COVID-19 brought international trade to a halt following the closure of the Ningbo-Zhoushan port in China, thus causing a global microchip shortage. There have been other unanticipated issues too, such as the Suez Canal blockage.

Disruptions in international trade

COVID-19 has been a disruptor in international trade, which is relied upon for livelihoods due to the unanimous and global need for food and medicines. From closing major Chinese ports that account for billions of tonnes of goods, to affecting major retailers’ supply chains, the pandemic and other unforeseen challenges such as the Ever Given blockage, have raised the question: the pandemic and other unforeseen challenges, such as the Ever Given blockage, have raised the question: how do we become more proactive when faced with major challenges in international trade?

Ningbo-Zhoushan port

Ningbo-Zhoushan port closure

The several weeks of closure at the Ningbo-Zhoushan port was the latest in a string of disruptions to global supply chains since the beginning of the pandemic. COVID-19 struck a worker in the Meishan terminal, causing the swift closure of the port that handled nearly 1.2 billion tonnes of goods in 2020.
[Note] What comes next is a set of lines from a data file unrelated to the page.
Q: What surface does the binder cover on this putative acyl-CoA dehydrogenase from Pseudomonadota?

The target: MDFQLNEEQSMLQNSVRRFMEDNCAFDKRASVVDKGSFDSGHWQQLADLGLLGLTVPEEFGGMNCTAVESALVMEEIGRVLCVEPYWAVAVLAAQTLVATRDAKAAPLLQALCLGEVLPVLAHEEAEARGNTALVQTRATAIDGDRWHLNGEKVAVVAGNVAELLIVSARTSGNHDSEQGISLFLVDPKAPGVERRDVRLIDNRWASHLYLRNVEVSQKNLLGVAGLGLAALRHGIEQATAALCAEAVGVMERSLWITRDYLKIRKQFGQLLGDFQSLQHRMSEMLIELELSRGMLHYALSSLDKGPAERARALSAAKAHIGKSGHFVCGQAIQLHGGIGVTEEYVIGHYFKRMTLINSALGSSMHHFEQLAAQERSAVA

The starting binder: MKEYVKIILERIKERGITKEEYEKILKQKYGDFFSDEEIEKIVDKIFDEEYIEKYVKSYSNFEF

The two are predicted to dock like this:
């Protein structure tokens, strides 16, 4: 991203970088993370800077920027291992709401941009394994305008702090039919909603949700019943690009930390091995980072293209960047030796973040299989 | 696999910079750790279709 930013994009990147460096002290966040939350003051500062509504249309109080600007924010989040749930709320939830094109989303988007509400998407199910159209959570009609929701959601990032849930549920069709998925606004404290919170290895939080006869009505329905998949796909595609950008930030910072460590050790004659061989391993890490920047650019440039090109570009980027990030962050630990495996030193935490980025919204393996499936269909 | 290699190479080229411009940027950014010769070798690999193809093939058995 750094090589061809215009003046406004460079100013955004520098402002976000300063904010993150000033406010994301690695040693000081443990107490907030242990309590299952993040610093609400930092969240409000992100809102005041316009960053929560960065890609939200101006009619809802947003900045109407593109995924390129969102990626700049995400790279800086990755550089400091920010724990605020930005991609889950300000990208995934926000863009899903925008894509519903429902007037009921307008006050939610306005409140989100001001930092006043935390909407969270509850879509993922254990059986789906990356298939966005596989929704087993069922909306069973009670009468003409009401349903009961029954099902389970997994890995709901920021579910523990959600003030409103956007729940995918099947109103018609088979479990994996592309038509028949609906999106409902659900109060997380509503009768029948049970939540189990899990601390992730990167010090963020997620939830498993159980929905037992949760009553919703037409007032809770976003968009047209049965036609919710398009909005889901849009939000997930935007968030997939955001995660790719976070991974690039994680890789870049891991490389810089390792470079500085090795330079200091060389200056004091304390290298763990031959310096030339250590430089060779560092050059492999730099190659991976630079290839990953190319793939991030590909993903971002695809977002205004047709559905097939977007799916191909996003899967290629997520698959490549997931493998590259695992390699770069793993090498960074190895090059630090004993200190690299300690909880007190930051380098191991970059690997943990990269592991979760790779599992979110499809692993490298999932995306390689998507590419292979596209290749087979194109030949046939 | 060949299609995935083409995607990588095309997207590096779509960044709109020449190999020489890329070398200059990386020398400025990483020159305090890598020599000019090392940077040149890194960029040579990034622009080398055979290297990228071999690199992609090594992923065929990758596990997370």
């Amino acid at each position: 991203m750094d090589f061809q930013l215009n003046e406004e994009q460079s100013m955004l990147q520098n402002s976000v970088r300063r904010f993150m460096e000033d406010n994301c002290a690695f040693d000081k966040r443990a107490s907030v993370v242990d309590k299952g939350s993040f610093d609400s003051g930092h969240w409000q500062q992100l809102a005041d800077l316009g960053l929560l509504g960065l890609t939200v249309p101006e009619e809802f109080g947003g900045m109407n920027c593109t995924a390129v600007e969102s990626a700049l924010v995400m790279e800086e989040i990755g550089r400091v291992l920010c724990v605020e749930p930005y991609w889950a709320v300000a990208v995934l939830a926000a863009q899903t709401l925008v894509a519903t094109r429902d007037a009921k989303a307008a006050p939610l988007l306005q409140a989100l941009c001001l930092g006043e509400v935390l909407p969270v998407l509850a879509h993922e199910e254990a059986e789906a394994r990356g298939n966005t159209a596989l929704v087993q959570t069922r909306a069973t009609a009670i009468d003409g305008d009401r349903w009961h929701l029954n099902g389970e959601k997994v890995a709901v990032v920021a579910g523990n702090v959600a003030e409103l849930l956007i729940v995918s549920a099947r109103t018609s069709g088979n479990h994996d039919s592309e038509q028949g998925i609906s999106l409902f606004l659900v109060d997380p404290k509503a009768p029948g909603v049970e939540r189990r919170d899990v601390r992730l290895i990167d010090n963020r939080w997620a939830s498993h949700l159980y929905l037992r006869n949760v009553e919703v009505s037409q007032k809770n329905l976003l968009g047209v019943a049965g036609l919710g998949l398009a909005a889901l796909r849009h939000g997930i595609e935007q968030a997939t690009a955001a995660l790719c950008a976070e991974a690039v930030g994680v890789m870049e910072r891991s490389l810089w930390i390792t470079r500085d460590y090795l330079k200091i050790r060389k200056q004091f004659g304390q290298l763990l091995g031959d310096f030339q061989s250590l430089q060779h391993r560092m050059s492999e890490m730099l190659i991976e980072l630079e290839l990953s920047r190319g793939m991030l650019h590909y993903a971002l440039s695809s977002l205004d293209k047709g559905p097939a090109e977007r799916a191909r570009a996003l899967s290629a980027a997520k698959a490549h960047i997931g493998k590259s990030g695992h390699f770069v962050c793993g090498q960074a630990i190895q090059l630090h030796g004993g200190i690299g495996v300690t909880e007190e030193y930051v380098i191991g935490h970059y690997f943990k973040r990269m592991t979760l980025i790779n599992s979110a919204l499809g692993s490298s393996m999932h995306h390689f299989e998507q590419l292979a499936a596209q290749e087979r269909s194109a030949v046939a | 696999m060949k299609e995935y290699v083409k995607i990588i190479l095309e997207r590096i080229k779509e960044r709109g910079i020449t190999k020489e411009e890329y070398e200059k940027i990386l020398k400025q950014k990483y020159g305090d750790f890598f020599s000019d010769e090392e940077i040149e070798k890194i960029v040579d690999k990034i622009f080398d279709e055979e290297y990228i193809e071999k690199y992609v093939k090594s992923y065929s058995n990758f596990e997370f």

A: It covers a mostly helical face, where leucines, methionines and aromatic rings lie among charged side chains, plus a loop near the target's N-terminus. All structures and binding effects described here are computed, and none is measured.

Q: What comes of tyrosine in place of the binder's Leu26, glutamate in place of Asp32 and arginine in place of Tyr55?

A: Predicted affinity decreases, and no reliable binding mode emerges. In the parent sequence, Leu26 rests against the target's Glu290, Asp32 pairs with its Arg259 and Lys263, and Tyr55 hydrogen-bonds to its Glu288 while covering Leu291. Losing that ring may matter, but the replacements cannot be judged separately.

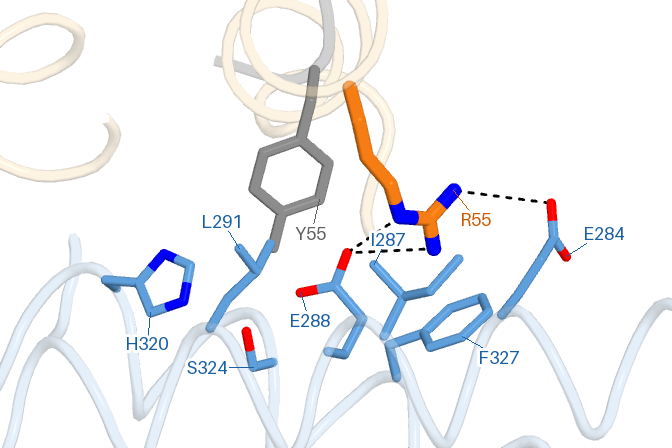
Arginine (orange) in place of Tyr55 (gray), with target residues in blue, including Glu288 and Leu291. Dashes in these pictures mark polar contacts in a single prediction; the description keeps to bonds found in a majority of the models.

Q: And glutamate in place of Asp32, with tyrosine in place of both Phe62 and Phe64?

The Meishan terminal closure left a fifth of the entire container volume at the Ningbo-Zhoushan port being held up and having to be diverted to other Chinese ports, resulting in the worst congestion in Chinese ports in seven years.

The reopening of the port had been highly anticipated, so the news that procedures could partly resume as of August 18, 2021 was welcomed. Upon reflection of the closure, emphasis has been put on preventing the spread of COVID-19 by following strict quarantine measures and resuming production by handling the congestion of aground trucks.

global microchip shortage

The global microchip shortage

In addition to disrupting major ports, COVID-19 has affected global supply chains in the form of a global microchip shortage. This has affected the production of billions of everyday items that use microchips to function, such as televisions, games consoles, and many common household appliances. Outbreaks of COVID-19 in factories led to the shutting down of microchip manufacturing, but production was not the only challenge being faced. Port closures, such as the Ningbo- Zhoushan closure, meant that chips were not reaching their intended destinations, causing major backlogs in completion.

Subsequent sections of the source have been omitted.